= Jean Gimpel =

French historian and medievalist

Jean Gimpel (10 October 1918 – 15 June 1996) was a French historian and medievalist.

Gimpel was one of three sons of a French father, the art dealer René Gimpel, and an English mother, Florence, the youngest sister of Lord Duveen. Gimpel was brought up in luxury in a house in the Bois de Boulogne, though he went on to be educated in both France and Britain. He made his living as a diamond broker before establishing himself as a critic of the concept of the great artist.

During the Second World War Gimpel served in the French Resistance, for which he was awarded the Croix de Guerre, the Resistance Medal, and the Legion of Honour.

In 1987 Gimpel became a founding vice-president of the Society for the History of Mediaeval Technology and Science, the British affiliate of AVISTA, and the Association de Villard de Honnecourt. Gimpel believed that the basis of sustainable development in the developing world should be low-tech mediaeval machines that could be built, maintained, repaired, and replaced using local craftsmen and resources.

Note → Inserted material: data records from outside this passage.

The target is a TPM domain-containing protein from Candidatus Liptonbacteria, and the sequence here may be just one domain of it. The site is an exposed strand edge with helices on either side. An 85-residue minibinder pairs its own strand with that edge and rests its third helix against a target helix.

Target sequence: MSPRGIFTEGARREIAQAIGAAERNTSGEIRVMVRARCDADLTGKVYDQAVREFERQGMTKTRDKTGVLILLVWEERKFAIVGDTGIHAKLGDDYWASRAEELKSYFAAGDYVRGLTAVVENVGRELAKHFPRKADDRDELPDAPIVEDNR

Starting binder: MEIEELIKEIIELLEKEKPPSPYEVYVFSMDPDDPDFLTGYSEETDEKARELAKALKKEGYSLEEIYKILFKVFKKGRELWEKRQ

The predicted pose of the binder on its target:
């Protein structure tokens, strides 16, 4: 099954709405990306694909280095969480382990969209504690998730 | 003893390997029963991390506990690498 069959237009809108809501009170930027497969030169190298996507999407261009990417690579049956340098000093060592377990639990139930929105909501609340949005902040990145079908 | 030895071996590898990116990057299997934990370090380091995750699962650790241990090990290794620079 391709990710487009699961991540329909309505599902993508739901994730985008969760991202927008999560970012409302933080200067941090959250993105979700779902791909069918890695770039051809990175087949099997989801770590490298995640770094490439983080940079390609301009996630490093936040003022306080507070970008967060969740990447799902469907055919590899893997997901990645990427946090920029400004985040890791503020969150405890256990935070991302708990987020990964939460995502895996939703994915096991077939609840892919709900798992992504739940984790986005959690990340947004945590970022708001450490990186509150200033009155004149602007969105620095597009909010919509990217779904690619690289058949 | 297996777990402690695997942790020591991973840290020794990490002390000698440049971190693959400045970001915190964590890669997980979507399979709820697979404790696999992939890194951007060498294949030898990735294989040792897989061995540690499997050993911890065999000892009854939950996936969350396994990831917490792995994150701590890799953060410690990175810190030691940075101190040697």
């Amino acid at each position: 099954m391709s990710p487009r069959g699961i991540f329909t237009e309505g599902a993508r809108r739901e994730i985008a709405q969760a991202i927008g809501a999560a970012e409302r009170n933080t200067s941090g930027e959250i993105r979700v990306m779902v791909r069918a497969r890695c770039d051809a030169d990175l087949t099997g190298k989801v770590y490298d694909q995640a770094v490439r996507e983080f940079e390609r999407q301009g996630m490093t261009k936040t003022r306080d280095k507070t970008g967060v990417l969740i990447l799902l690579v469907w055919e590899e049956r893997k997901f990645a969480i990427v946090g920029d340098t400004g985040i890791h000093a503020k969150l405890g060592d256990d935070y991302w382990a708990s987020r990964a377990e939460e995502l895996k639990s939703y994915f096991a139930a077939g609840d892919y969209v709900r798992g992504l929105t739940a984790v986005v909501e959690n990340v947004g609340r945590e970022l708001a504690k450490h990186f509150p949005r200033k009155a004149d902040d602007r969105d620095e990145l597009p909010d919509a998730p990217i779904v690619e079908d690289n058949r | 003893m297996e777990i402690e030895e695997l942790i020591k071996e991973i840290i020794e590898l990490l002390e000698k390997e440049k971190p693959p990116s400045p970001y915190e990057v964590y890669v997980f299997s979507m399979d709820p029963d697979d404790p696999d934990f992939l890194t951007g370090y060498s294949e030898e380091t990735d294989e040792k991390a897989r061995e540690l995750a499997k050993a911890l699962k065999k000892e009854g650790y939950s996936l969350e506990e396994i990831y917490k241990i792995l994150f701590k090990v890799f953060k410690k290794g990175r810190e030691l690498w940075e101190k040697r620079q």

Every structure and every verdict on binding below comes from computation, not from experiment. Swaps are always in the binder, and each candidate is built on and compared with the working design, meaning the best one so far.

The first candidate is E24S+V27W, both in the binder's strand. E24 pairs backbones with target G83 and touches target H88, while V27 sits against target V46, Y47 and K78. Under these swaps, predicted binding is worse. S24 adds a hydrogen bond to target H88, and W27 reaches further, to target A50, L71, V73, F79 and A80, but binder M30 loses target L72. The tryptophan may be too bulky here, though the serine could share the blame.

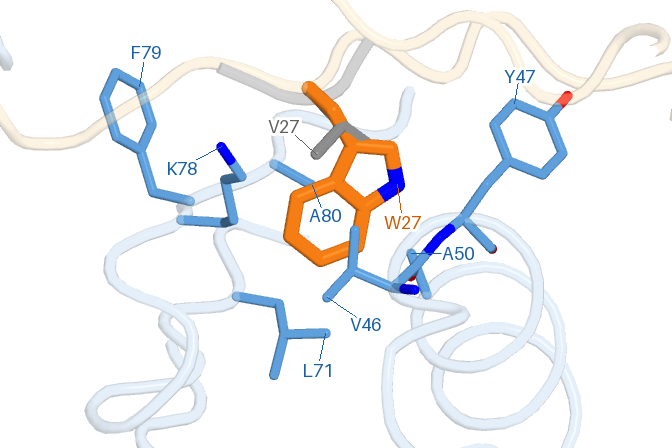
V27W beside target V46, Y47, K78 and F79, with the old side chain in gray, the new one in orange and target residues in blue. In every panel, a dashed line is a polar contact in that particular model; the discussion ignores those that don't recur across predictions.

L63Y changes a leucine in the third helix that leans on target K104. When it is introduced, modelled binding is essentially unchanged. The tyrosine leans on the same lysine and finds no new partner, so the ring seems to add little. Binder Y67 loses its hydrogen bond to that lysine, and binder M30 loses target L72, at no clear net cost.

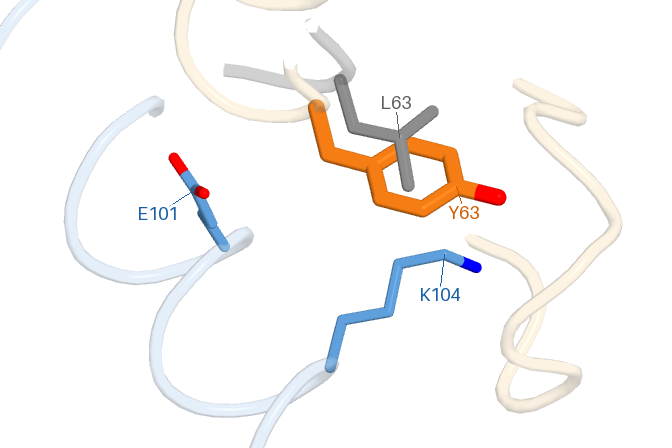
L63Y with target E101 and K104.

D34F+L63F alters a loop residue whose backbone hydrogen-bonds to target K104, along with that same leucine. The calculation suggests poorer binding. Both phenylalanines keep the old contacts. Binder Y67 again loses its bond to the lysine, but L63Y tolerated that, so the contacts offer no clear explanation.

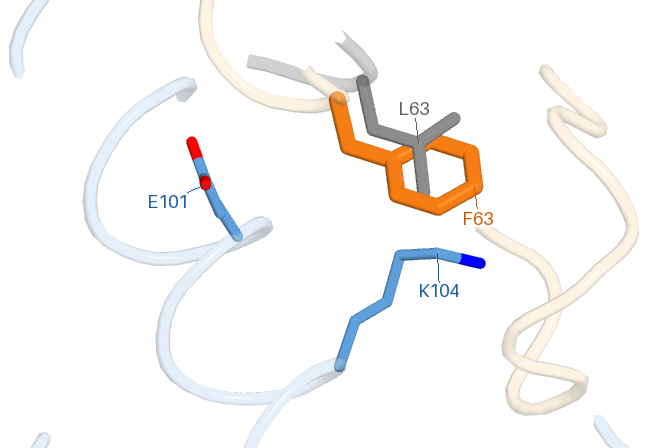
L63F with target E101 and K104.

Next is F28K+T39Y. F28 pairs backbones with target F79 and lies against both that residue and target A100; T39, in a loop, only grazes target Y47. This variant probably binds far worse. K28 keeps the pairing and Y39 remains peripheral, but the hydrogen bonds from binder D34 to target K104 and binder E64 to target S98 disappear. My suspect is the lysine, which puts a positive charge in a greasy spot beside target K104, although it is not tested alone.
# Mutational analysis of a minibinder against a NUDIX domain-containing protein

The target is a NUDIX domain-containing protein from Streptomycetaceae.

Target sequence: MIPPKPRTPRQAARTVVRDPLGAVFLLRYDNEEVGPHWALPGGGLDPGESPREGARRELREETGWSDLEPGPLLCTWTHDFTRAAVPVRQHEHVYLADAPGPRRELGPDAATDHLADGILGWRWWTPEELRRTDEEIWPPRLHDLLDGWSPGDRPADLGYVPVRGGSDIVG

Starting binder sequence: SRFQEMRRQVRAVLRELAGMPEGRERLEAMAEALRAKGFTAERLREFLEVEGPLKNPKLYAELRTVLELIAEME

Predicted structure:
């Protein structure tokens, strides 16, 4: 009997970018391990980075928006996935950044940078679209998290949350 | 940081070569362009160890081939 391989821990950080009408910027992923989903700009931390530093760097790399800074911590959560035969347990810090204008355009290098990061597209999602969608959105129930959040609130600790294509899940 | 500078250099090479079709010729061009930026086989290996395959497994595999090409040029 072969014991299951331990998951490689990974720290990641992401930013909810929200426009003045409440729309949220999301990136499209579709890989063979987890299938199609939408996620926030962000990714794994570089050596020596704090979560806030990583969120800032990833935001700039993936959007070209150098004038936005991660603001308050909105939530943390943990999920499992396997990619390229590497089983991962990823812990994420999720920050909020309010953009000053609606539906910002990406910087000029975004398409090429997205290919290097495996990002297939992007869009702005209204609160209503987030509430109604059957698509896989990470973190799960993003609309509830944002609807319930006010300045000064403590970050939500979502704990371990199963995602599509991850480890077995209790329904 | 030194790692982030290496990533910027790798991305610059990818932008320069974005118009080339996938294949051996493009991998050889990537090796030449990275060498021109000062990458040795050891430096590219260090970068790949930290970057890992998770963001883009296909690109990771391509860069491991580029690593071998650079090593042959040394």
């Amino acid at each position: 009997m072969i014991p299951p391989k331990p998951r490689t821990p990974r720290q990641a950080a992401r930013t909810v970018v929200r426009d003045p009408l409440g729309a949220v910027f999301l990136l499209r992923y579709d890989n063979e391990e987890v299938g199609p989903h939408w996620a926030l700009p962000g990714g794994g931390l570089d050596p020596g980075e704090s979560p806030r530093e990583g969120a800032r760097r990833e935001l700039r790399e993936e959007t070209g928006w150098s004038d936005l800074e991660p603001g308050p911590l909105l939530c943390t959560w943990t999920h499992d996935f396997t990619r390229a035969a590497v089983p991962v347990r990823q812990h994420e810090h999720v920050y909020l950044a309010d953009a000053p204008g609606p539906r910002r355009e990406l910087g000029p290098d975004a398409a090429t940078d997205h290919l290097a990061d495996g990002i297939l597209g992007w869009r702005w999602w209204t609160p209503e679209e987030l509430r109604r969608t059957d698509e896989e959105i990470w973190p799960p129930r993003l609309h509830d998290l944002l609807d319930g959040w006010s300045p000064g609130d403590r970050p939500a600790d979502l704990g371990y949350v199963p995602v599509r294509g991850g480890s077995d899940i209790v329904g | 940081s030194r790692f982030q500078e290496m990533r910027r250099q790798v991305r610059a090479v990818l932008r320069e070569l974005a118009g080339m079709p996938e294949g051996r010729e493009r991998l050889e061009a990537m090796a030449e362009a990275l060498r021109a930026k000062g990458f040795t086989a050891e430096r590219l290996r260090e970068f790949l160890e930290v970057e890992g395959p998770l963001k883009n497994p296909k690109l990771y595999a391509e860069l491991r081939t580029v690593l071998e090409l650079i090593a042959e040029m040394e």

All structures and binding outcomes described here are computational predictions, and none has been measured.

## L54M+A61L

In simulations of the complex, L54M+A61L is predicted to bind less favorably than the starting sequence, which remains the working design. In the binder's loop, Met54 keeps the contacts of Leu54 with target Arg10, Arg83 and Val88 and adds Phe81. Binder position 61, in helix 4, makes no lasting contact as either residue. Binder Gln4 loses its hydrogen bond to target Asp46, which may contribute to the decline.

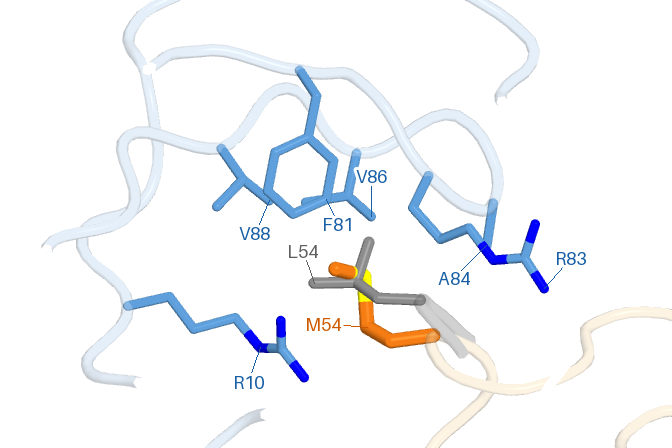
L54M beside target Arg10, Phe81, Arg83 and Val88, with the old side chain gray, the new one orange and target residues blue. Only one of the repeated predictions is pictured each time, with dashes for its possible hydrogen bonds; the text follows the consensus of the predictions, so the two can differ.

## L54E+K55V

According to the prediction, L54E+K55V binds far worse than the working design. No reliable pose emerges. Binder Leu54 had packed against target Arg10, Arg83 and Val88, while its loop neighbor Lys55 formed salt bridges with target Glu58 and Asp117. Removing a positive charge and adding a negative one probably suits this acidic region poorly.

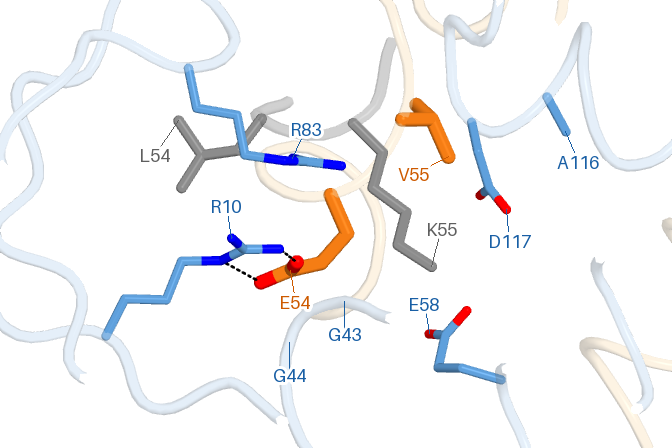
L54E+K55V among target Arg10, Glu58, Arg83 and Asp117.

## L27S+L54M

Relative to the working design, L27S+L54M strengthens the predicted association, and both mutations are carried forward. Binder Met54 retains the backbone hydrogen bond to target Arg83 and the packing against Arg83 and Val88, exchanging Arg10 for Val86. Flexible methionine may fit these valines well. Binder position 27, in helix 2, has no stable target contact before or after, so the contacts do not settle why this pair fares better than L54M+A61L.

He was also a founder of Models for Rural Development, part of the appropriate technology movement.

Gimpel and his wife Catherine maintained a salon in London in his later years.

==Works==

The Medieval Machine

Gimpel's published works include:

- The Medieval Machine: The Industrial Revolution of the Middle Ages (originally published in French as La Révolution industrielle du Moyen Âge, Éditions du Seuil, 1975; published in English by Victor Gollancz, 1976; 2nd edition Wildwood House, 1988)
- The Cathedral Builders (originally published in French as Les Bâtisseurs de cathédrales, Éditions du Seuil, 1958; published in English by Grove Press, 1961, translated by Carl F. Barnes, Jr.; reprinted, 1983, translated by Teresa Waugh)
- The Cult of Art: Against Art and Artists (originally published as Contre l'art et les artistes, Éditions du Seuil, 1969; published in English by Weidenfeld & Nicolson and by Stein & Day, 1969)
- The End of the Future: The Waning of the High-Tech World (originally published as La Fin de l'avenir: Le déclin technologique et la crise de l'Occident, Éditions du Seuil, 1992; published in English by the Adamantine Press in 1995, translated by Helen McPhail)

Novelist Ken Follett wrote that he was inspired and informed by Gimpel's work and later retained him as a consultant while writing The Pillars of the Earth.